Stored items:
━━━━
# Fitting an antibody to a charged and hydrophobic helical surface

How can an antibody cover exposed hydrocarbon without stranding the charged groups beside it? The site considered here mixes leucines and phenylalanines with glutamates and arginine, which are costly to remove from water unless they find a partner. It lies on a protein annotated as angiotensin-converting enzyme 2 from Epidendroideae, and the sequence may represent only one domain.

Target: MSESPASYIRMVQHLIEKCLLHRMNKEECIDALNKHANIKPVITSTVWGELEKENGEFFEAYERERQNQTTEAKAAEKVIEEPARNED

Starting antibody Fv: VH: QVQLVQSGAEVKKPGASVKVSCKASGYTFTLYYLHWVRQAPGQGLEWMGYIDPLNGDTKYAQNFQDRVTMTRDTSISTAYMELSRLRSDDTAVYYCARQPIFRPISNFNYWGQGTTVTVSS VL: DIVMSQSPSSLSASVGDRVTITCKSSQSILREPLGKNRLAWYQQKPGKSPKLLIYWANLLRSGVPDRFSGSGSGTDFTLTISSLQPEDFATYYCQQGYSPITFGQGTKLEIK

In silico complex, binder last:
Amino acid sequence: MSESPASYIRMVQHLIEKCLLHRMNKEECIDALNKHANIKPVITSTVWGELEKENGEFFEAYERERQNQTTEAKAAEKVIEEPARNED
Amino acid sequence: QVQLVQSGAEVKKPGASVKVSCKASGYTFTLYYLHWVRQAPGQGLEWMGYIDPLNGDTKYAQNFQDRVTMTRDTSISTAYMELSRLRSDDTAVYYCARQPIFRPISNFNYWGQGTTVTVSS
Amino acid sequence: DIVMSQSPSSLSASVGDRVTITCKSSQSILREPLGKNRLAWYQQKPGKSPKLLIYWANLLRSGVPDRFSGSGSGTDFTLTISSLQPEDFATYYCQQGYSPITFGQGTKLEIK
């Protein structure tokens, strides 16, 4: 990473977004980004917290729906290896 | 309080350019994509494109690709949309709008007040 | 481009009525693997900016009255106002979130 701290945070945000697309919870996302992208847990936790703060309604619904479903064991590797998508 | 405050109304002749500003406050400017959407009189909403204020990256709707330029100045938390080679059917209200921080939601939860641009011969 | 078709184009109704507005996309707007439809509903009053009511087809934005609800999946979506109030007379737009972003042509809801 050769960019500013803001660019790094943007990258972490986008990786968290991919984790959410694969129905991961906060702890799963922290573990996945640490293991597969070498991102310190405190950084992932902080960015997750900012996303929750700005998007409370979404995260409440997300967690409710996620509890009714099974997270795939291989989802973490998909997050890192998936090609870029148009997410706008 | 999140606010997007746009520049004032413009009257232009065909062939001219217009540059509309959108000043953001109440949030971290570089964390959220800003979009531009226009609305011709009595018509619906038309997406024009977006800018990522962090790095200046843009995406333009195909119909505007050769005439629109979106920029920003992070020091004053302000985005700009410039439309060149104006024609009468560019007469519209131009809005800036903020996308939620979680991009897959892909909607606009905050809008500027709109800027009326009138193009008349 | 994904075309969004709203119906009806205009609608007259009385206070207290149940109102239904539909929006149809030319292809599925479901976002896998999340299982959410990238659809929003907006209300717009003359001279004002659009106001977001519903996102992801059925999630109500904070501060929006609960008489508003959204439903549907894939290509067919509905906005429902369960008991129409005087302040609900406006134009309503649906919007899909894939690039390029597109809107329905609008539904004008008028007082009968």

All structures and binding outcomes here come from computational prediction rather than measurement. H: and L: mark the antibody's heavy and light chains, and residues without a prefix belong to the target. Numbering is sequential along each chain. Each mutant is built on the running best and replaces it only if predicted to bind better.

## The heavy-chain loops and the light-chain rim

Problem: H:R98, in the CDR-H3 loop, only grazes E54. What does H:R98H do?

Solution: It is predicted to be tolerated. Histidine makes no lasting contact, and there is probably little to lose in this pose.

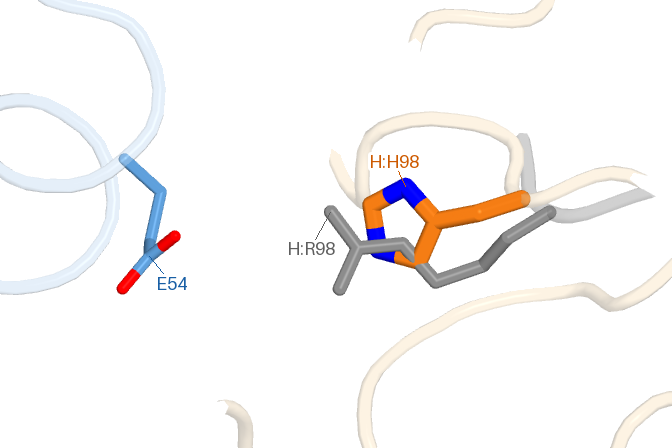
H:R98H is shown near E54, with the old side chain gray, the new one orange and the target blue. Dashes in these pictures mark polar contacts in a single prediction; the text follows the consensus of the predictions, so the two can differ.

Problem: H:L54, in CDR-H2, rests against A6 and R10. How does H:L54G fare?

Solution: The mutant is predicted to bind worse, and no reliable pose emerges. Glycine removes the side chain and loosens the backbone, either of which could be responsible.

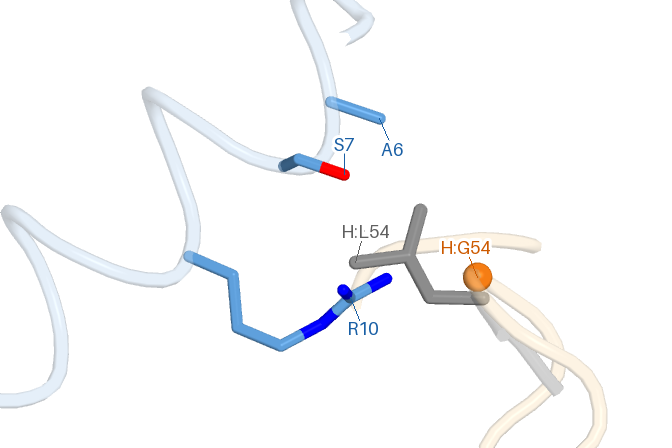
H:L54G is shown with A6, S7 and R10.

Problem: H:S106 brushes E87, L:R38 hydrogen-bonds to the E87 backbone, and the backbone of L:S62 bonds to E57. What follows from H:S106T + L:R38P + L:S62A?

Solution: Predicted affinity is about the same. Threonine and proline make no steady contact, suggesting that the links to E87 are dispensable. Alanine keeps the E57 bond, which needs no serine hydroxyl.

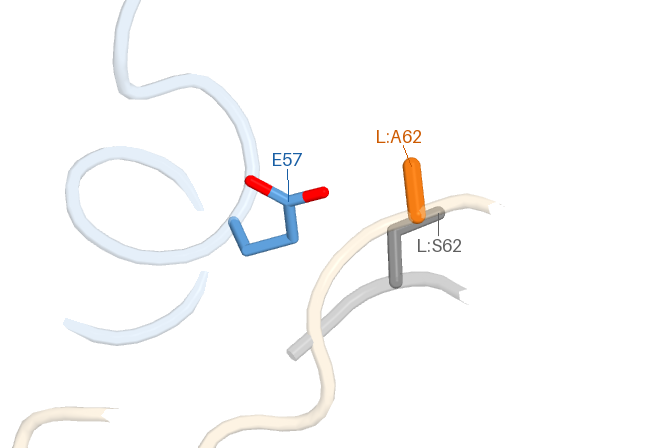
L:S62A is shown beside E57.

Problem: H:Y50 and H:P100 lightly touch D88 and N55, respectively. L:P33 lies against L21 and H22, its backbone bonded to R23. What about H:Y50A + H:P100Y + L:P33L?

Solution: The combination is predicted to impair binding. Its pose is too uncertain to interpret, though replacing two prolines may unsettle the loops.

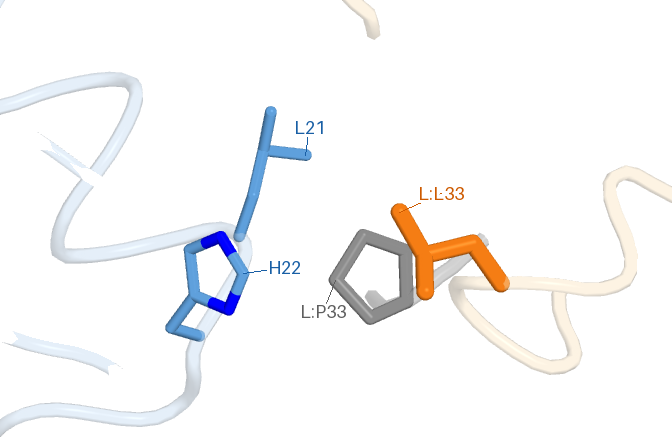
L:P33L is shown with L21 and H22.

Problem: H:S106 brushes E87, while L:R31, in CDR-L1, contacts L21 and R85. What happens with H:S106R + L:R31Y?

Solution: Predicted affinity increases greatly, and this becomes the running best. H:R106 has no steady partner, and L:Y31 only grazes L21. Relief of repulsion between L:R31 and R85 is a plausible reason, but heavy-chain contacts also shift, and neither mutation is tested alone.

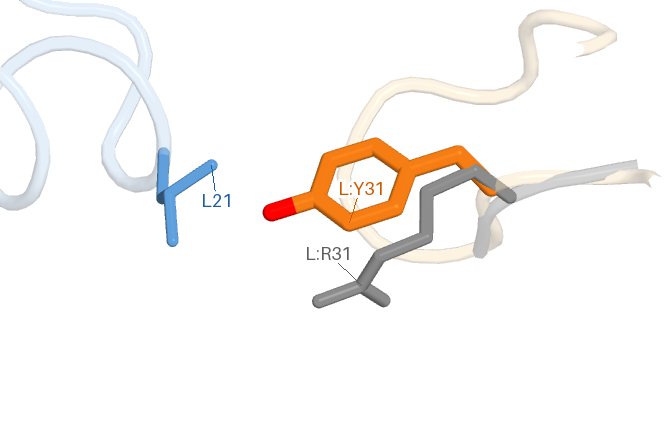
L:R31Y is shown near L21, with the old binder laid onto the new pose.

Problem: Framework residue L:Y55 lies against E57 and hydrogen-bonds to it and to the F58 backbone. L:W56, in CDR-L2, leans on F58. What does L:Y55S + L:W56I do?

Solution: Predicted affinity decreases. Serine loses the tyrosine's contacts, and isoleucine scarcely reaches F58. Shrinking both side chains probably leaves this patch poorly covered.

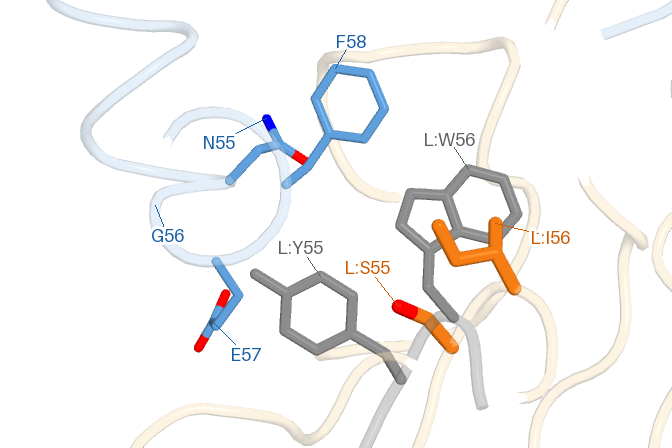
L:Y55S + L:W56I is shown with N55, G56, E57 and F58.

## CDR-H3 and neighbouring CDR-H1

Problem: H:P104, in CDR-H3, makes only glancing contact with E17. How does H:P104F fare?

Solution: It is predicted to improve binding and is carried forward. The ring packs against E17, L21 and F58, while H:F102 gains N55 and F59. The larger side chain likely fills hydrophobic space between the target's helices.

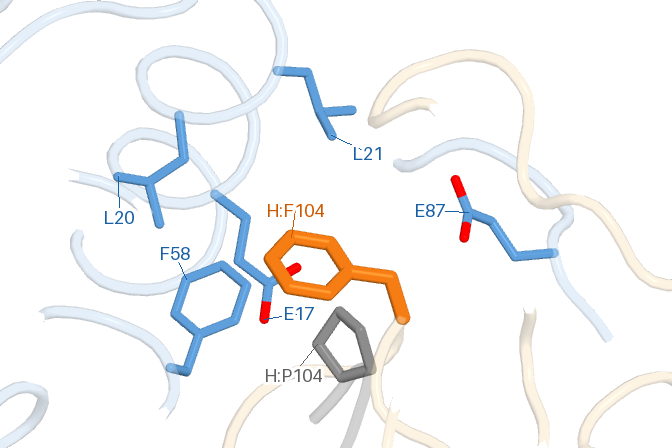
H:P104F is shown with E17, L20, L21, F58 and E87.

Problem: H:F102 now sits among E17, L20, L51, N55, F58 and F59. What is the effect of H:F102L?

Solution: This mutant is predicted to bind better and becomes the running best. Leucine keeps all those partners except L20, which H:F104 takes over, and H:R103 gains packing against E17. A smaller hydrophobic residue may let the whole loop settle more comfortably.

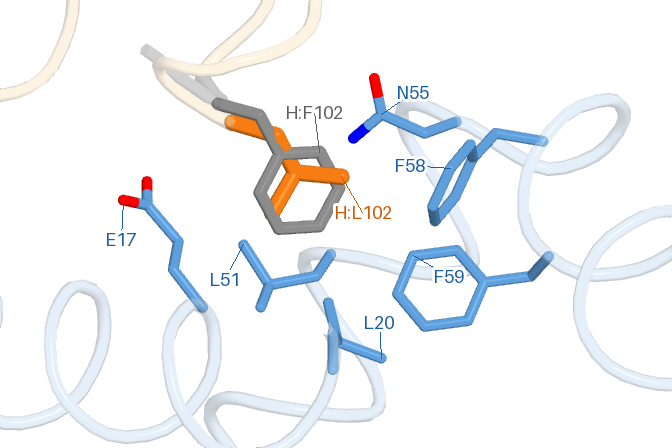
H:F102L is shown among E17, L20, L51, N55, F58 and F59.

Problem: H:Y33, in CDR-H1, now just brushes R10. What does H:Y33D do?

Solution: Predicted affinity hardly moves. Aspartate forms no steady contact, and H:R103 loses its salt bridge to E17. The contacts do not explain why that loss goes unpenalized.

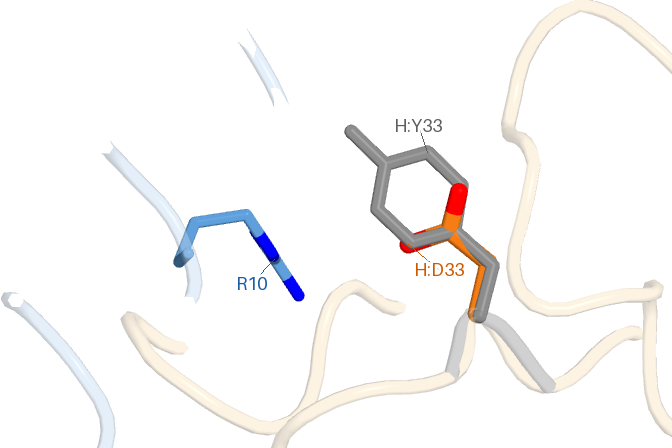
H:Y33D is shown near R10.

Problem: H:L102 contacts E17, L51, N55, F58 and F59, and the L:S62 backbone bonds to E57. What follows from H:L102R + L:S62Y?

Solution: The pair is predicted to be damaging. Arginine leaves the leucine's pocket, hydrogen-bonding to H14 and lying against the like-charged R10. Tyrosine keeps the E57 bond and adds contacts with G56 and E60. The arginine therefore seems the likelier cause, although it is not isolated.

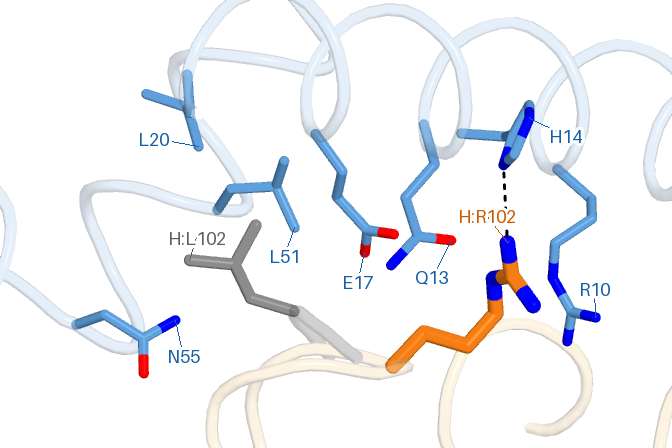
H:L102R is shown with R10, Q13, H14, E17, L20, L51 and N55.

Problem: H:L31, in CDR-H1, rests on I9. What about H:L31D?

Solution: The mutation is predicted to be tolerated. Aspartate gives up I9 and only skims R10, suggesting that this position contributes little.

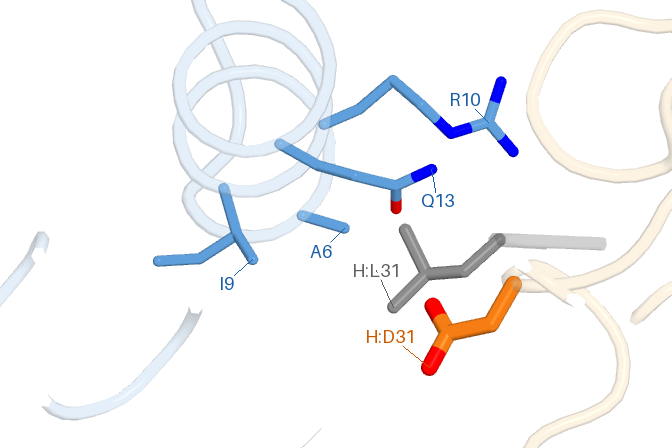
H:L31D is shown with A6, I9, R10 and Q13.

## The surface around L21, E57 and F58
━━━━
[Work to complete]
Pictures do not belong in the copy. Please reproduce the entries above exactly otherwise.

[Your response]
# Fitting an antibody to a charged and hydrophobic helical surface

How can an antibody cover exposed hydrocarbon without stranding the charged groups beside it? The site considered here mixes leucines and phenylalanines with glutamates and arginine, which are costly to remove from water unless they find a partner. It lies on a protein annotated as angiotensin-converting enzyme 2 from Epidendroideae, and the sequence may represent only one domain.

Target: MSESPASYIRMVQHLIEKCLLHRMNKEECIDALNKHANIKPVITSTVWGELEKENGEFFEAYERERQNQTTEAKAAEKVIEEPARNED

Starting antibody Fv: VH: QVQLVQSGAEVKKPGASVKVSCKASGYTFTLYYLHWVRQAPGQGLEWMGYIDPLNGDTKYAQNFQDRVTMTRDTSISTAYMELSRLRSDDTAVYYCARQPIFRPISNFNYWGQGTTVTVSS VL: DIVMSQSPSSLSASVGDRVTITCKSSQSILREPLGKNRLAWYQQKPGKSPKLLIYWANLLRSGVPDRFSGSGSGTDFTLTISSLQPEDFATYYCQQGYSPITFGQGTKLEIK

In silico complex, binder last:
Amino acid sequence: MSESPASYIRMVQHLIEKCLLHRMNKEECIDALNKHANIKPVITSTVWGELEKENGEFFEAYERERQNQTTEAKAAEKVIEEPARNED
Amino acid sequence: QVQLVQSGAEVKKPGASVKVSCKASGYTFTLYYLHWVRQAPGQGLEWMGYIDPLNGDTKYAQNFQDRVTMTRDTSISTAYMELSRLRSDDTAVYYCARQPIFRPISNFNYWGQGTTVTVSS
Amino acid sequence: DIVMSQSPSSLSASVGDRVTITCKSSQSILREPLGKNRLAWYQQKPGKSPKLLIYWANLLRSGVPDRFSGSGSGTDFTLTISSLQPEDFATYYCQQGYSPITFGQGTKLEIK
């Protein structure tokens, strides 16, 4: 990473977004980004917290729906290896 | 309080350019994509494109690709949309709008007040 | 481009009525693997900016009255106002979130 701290945070945000697309919870996302992208847990936790703060309604619904479903064991590797998508 | 405050109304002749500003406050400017959407009189909403204020990256709707330029100045938390080679059917209200921080939601939860641009011969 | 078709184009109704507005996309707007439809509903009053009511087809934005609800999946979506109030007379737009972003042509809801 050769960019500013803001660019790094943007990258972490986008990786968290991919984790959410694969129905991961906060702890799963922290573990996945640490293991597969070498991102310190405190950084992932902080960015997750900012996303929750700005998007409370979404995260409440997300967690409710996620509890009714099974997270795939291989989802973490998909997050890192998936090609870029148009997410706008 | 999140606010997007746009520049004032413009009257232009065909062939001219217009540059509309959108000043953001109440949030971290570089964390959220800003979009531009226009609305011709009595018509619906038309997406024009977006800018990522962090790095200046843009995406333009195909119909505007050769005439629109979106920029920003992070020091004053302000985005700009410039439309060149104006024609009468560019007469519209131009809005800036903020996308939620979680991009897959892909909607606009905050809008500027709109800027009326009138193009008349 | 994904075309969004709203119906009806205009609608007259009385206070207290149940109102239904539909929006149809030319292809599925479901976002896998999340299982959410990238659809929003907006209300717009003359001279004002659009106001977001519903996102992801059925999630109500904070501060929006609960008489508003959204439903549907894939290509067919509905906005429902369960008991129409005087302040609900406006134009309503649906919007899909894939690039390029597109809107329905609008539904004008008028007082009968």

All structures and binding outcomes here come from computational prediction rather than measurement. H: and L: mark the antibody's heavy and light chains, and residues without a prefix belong to the target. Numbering is sequential along each chain. Each mutant is built on the running best and replaces it only if predicted to bind better.

## The heavy-chain loops and the light-chain rim

Problem: H:R98, in the CDR-H3 loop, only grazes E54. What does H:R98H do?

Solution: It is predicted to be tolerated. Histidine makes no lasting contact, and there is probably little to lose in this pose.

H:R98H is shown near E54, with the old side chain gray, the new one orange and the target blue. Dashes in these pictures mark polar contacts in a single prediction; the text follows the consensus of the predictions, so the two can differ.

Problem: H:L54, in CDR-H2, rests against A6 and R10. How does H:L54G fare?

Solution: The mutant is predicted to bind worse, and no reliable pose emerges. Glycine removes the side chain and loosens the backbone, either of which could be responsible.

H:L54G is shown with A6, S7 and R10.

Problem: H:S106 brushes E87, L:R38 hydrogen-bonds to the E87 backbone, and the backbone of L:S62 bonds to E57. What follows from H:S106T + L:R38P + L:S62A?

Solution: Predicted affinity is about the same. Threonine and proline make no steady contact, suggesting that the links to E87 are dispensable. Alanine keeps the E57 bond, which needs no serine hydroxyl.

L:S62A is shown beside E57.

Problem: H:Y50 and H:P100 lightly touch D88 and N55, respectively. L:P33 lies against L21 and H22, its backbone bonded to R23. What about H:Y50A + H:P100Y + L:P33L?

Solution: The combination is predicted to impair binding. Its pose is too uncertain to interpret, though replacing two prolines may unsettle the loops.

L:P33L is shown with L21 and H22.

Problem: H:S106 brushes E87, while L:R31, in CDR-L1, contacts L21 and R85. What happens with H:S106R + L:R31Y?

Solution: Predicted affinity increases greatly, and this becomes the running best. H:R106 has no steady partner, and L:Y31 only grazes L21. Relief of repulsion between L:R31 and R85 is a plausible reason, but heavy-chain contacts also shift, and neither mutation is tested alone.

L:R31Y is shown near L21, with the old binder laid onto the new pose.

Problem: Framework residue L:Y55 lies against E57 and hydrogen-bonds to it and to the F58 backbone. L:W56, in CDR-L2, leans on F58. What does L:Y55S + L:W56I do?

Solution: Predicted affinity decreases. Serine loses the tyrosine's contacts, and isoleucine scarcely reaches F58. Shrinking both side chains probably leaves this patch poorly covered.

L:Y55S + L:W56I is shown with N55, G56, E57 and F58.

## CDR-H3 and neighbouring CDR-H1

Problem: H:P104, in CDR-H3, makes only glancing contact with E17. How does H:P104F fare?

Solution: It is predicted to improve binding and is carried forward. The ring packs against E17, L21 and F58, while H:F102 gains N55 and F59. The larger side chain likely fills hydrophobic space between the target's helices.

H:P104F is shown with E17, L20, L21, F58 and E87.

Problem: H:F102 now sits among E17, L20, L51, N55, F58 and F59. What is the effect of H:F102L?

Solution: This mutant is predicted to bind better and becomes the running best. Leucine keeps all those partners except L20, which H:F104 takes over, and H:R103 gains packing against E17. A smaller hydrophobic residue may let the whole loop settle more comfortably.

H:F102L is shown among E17, L20, L51, N55, F58 and F59.

Problem: H:Y33, in CDR-H1, now just brushes R10. What does H:Y33D do?

Solution: Predicted affinity hardly moves. Aspartate forms no steady contact, and H:R103 loses its salt bridge to E17. The contacts do not explain why that loss goes unpenalized.

H:Y33D is shown near R10.

Problem: H:L102 contacts E17, L51, N55, F58 and F59, and the L:S62 backbone bonds to E57. What follows from H:L102R + L:S62Y?

Solution: The pair is predicted to be damaging. Arginine leaves the leucine's pocket, hydrogen-bonding to H14 and lying against the like-charged R10. Tyrosine keeps the E57 bond and adds contacts with G56 and E60. The arginine therefore seems the likelier cause, although it is not isolated.

H:L102R is shown with R10, Q13, H14, E17, L20, L51 and N55.

Problem: H:L31, in CDR-H1, rests on I9. What about H:L31D?

Solution: The mutation is predicted to be tolerated. Aspartate gives up I9 and only skims R10, suggesting that this position contributes little.

H:L31D is shown with A6, I9, R10 and Q13.

## The surface around L21, E57 and F58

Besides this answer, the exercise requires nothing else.